[[ Dataset excerpts open ]]
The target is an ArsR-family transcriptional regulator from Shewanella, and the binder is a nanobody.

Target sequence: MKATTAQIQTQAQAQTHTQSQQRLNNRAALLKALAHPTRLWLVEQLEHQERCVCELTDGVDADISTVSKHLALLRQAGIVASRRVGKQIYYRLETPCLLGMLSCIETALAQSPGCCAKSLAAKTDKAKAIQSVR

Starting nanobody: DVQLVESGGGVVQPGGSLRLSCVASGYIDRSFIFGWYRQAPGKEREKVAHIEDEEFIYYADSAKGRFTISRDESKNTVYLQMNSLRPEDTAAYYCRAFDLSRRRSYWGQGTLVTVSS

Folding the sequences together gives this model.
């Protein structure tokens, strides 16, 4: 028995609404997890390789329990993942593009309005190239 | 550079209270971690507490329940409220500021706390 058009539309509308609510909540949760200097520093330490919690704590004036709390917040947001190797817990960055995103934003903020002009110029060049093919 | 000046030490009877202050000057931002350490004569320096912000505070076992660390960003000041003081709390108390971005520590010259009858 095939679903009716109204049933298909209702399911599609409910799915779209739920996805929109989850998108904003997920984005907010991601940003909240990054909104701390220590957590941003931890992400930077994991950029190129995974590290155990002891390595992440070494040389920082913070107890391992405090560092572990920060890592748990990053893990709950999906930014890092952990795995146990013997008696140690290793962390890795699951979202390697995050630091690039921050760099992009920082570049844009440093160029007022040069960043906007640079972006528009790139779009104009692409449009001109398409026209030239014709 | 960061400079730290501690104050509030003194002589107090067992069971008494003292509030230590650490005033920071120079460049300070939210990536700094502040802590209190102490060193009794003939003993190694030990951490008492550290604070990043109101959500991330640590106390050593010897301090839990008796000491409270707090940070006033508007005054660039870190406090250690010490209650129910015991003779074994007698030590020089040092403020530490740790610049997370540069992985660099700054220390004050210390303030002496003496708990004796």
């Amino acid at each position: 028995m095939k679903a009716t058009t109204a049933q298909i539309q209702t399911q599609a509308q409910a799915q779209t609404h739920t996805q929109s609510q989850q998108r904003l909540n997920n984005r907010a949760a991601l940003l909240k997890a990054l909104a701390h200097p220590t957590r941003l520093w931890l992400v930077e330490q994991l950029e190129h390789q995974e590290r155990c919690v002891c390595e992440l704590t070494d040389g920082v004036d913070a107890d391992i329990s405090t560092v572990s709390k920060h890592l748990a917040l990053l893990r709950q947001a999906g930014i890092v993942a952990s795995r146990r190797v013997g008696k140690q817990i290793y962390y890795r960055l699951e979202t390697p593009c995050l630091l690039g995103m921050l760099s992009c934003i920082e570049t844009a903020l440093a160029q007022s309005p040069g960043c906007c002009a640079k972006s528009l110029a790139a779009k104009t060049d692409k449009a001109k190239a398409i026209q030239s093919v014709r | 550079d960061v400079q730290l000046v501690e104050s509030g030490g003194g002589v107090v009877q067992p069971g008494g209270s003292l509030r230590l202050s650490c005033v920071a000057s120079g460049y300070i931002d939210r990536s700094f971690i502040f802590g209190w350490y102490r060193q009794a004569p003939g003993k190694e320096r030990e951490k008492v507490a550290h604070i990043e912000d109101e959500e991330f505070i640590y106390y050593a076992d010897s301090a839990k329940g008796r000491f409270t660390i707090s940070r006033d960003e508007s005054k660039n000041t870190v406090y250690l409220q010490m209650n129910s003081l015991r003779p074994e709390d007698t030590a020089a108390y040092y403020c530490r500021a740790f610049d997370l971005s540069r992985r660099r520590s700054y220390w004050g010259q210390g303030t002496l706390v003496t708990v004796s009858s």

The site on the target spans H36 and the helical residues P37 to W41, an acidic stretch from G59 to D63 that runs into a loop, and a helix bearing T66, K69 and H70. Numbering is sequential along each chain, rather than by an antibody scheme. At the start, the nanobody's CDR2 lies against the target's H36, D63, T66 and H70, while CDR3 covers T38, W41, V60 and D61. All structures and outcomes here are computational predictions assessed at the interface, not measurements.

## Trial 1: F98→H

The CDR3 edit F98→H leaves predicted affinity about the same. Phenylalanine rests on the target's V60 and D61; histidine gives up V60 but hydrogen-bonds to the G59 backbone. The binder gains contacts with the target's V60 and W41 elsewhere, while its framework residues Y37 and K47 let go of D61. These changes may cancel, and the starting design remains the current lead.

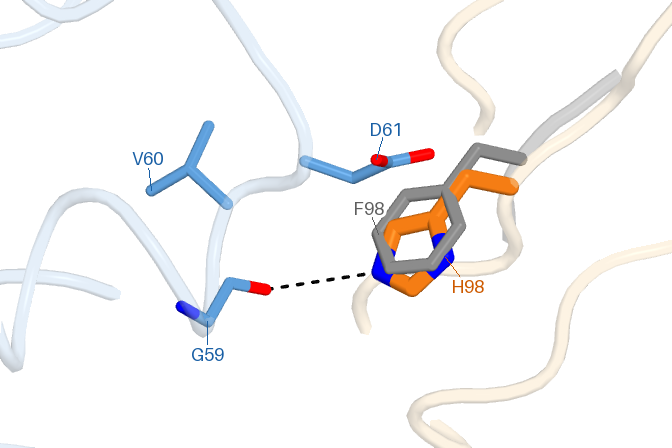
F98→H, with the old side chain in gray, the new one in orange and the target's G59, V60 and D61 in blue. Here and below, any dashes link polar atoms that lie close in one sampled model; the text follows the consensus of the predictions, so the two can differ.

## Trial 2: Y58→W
[[ Dataset excerpts closed ]]
**Exercise brief**
For the string "chain", filter the data and copy out each line where it occurs.

**Exercise answer**
The site on the target spans H36 and the helical residues P37 to W41, an acidic stretch from G59 to D63 that runs into a loop, and a helix bearing T66, K69 and H70. Numbering is sequential along each chain, rather than by an antibody scheme. At the start, the nanobody's CDR2 lies against the target's H36, D63, T66 and H70, while CDR3 covers T38, W41, V60 and D61. All structures and outcomes here are computational predictions assessed at the interface, not measurements.
F98→H, with the old side chain in gray, the new one in orange and the target's G59, V60 and D61 in blue. Here and below, any dashes link polar atoms that lie close in one sampled model; the text follows the consensus of the predictions, so the two can differ.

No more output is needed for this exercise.